EXERCISE GOAL
Lines before the one containing "Methionine (orange) in" are left out; output the rest of the data exactly, through the final line.

Stored items from a collection:
= = =

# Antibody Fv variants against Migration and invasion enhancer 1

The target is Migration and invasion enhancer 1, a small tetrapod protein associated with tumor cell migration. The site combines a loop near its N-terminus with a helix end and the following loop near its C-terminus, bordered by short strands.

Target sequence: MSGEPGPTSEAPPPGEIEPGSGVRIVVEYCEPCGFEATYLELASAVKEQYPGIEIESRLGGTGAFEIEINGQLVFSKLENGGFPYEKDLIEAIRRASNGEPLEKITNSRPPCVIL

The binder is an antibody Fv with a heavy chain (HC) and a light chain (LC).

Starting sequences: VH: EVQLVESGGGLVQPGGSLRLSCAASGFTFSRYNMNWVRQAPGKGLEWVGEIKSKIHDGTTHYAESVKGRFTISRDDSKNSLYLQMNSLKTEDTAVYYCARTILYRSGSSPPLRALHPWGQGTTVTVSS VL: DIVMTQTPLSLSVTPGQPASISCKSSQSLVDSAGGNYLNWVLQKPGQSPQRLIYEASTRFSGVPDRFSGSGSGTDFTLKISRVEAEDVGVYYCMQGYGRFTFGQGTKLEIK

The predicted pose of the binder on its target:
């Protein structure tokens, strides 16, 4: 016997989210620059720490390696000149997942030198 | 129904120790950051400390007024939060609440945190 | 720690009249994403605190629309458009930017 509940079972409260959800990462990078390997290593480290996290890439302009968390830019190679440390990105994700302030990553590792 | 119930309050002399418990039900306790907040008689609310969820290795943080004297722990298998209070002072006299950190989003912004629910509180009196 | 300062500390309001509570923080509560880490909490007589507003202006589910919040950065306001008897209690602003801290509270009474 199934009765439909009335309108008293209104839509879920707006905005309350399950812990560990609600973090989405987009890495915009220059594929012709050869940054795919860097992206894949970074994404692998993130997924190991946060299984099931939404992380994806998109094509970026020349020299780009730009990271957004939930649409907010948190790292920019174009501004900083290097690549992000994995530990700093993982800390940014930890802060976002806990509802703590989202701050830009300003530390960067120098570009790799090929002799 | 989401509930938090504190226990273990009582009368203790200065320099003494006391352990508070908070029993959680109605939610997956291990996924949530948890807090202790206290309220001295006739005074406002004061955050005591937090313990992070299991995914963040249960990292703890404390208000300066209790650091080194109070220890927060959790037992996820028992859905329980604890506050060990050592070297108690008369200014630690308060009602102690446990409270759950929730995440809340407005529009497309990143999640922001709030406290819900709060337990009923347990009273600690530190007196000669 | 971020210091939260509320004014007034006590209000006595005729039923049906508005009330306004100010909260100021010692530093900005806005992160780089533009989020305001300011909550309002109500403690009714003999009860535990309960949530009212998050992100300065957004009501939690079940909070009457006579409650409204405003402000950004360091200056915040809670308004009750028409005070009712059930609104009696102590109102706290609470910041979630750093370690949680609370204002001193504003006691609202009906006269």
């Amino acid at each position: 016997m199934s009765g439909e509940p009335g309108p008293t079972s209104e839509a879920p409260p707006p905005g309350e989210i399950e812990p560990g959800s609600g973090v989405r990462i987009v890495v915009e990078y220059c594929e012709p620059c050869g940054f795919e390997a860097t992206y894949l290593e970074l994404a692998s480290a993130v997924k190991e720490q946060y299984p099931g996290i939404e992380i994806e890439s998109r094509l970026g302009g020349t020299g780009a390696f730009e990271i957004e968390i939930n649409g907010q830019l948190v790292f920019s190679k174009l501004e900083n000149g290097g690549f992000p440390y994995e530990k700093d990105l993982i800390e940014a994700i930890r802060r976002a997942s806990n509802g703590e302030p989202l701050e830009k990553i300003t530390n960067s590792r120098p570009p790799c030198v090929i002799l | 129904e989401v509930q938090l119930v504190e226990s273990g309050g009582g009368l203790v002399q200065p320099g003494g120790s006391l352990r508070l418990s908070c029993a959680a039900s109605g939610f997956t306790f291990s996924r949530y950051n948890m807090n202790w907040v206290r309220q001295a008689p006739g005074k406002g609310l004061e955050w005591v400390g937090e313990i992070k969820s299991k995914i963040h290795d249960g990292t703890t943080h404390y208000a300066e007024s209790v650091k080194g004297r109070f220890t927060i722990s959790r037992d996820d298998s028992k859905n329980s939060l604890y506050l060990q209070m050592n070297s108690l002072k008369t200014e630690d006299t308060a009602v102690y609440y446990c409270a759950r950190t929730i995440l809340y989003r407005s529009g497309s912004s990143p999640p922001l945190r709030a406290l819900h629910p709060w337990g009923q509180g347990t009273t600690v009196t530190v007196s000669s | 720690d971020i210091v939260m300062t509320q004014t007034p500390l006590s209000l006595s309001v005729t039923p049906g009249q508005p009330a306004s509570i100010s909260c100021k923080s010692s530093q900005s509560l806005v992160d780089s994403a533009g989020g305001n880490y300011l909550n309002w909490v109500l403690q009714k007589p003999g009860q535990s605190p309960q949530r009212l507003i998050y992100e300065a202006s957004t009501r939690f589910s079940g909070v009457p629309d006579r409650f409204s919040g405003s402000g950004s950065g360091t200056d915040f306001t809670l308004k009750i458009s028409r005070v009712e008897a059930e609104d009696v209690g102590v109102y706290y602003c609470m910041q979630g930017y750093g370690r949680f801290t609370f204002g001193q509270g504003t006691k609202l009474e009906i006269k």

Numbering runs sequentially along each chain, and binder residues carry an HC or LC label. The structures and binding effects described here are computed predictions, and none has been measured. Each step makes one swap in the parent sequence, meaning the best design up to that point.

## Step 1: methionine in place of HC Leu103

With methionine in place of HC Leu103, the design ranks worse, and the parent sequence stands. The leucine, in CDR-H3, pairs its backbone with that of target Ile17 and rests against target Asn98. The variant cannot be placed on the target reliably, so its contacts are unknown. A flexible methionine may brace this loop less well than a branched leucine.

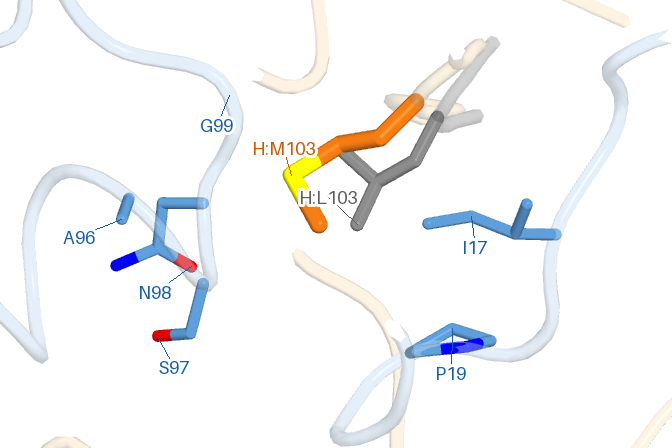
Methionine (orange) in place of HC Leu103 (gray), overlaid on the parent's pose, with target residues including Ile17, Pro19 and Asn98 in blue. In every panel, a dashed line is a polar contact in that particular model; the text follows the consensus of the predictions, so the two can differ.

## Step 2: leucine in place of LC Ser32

= = =

YOUR RESPONSE
Methionine (orange) in place of HC Leu103 (gray), overlaid on the parent's pose, with target residues including Ile17, Pro19 and Asn98 in blue. In every panel, a dashed line is a polar contact in that particular model; the text follows the consensus of the predictions, so the two can differ.

## Step 2: leucine in place of LC Ser32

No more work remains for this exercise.